I’m going to keep going with the rest of the paragraph, which ends in the statement that so caught my attention.

“He [Demarest] describes a culture wobbling under the weight of an excess of nobles, all needing quetzal feathers, jade, obsidian, fine chert, custom polychrome, fancy corbeled roofs, and animal furs. Nobility is expensive, nonproductive, and parasitic, siphoning away too much of society’s energy to satisfy its frivolous cravings.” (pg. 290, emphasis mine)

What struck me is how much this describes what we are seeing in current day United States civilization and in other countries around the world, with monopolies, duopolies, and wealthy autocrats demanding more and more resources and power from the majority of citizens and from the earth itself. They won’t be satisfied until they crush democracy, ruin the lives of the impoverished (which is most of us), and turn Earth into an ashen hellscape. Which is why some of them, like Elon Musk and Jeff Bezos, are trying to figure out how to leave this planet and find new places to conquer.

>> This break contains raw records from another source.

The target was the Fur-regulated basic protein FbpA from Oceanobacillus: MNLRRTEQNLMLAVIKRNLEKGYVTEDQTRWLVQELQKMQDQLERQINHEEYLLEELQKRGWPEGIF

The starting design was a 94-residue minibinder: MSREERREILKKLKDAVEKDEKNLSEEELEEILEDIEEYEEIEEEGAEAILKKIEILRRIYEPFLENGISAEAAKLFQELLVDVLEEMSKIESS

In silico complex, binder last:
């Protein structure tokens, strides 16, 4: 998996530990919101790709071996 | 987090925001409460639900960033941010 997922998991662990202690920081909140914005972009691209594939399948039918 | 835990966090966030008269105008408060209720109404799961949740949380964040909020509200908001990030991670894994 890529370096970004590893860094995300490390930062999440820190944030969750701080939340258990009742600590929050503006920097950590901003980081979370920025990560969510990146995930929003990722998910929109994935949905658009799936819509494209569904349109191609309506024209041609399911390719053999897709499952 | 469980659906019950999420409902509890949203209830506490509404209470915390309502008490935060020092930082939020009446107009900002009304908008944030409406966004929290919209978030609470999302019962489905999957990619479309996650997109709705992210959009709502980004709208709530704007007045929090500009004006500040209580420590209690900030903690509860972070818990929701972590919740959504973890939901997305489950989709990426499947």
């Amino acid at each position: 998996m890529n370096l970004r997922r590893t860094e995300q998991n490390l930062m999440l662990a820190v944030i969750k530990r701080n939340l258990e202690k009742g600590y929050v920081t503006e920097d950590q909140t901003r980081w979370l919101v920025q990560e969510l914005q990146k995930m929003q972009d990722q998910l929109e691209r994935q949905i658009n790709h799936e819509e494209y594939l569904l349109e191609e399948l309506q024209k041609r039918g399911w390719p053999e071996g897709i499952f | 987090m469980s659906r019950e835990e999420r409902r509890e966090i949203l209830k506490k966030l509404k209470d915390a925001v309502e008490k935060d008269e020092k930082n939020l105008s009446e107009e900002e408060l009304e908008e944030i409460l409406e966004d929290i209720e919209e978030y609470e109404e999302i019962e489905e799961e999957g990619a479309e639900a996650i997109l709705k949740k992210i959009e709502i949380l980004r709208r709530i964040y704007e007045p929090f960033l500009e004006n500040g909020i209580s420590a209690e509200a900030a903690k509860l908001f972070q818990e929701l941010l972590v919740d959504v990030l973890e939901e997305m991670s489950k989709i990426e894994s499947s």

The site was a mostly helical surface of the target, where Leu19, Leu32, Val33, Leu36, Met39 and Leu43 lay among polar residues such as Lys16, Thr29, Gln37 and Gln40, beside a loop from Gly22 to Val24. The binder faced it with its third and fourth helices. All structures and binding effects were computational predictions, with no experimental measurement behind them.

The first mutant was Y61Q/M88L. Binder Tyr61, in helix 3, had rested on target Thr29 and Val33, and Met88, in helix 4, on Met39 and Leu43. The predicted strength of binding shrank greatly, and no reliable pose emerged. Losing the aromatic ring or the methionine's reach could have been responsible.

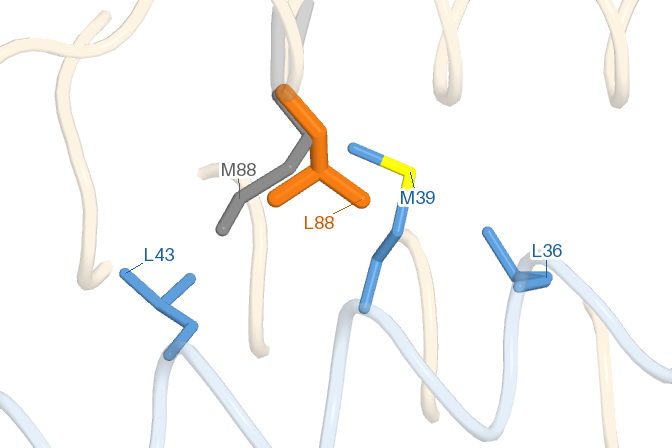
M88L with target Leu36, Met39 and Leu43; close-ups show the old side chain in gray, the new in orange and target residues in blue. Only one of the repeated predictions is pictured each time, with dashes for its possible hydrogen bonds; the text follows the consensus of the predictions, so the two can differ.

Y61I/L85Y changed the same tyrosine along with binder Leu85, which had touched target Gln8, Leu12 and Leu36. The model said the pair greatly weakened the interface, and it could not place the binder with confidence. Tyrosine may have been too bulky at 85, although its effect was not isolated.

Rather than appreciate and preserve what we have right here, they are engaging in expensive, marginally productive, and parasitic activities to satisfy their own frivolous cravings. What if they put their money (money scavenged off the productivity of others) toward solving climate change? Granted, Musk is the head of Tesla, where his employees build electric cars, but he could have used the $44 billion he spent on dismantling Twitter for something far more productive.

In confirming how much Musk spent to buy Twitter, I found an item on National Public Radio that indicates other people are paying for a chunk of that purchase, thus illustrating the parasitic aspect of nobility. []

The heartening point of the book, though maybe not heartening from the perspective of the Mayan people or any other civilization that has disappeared, is that Earth tends to rebound pretty quickly once an area is cleared of humans, making no distinction between the noble and the humble.

If only we could figure out how not to let the desire to become nobility take hold in our society, where it inevitably becomes a force of destruction.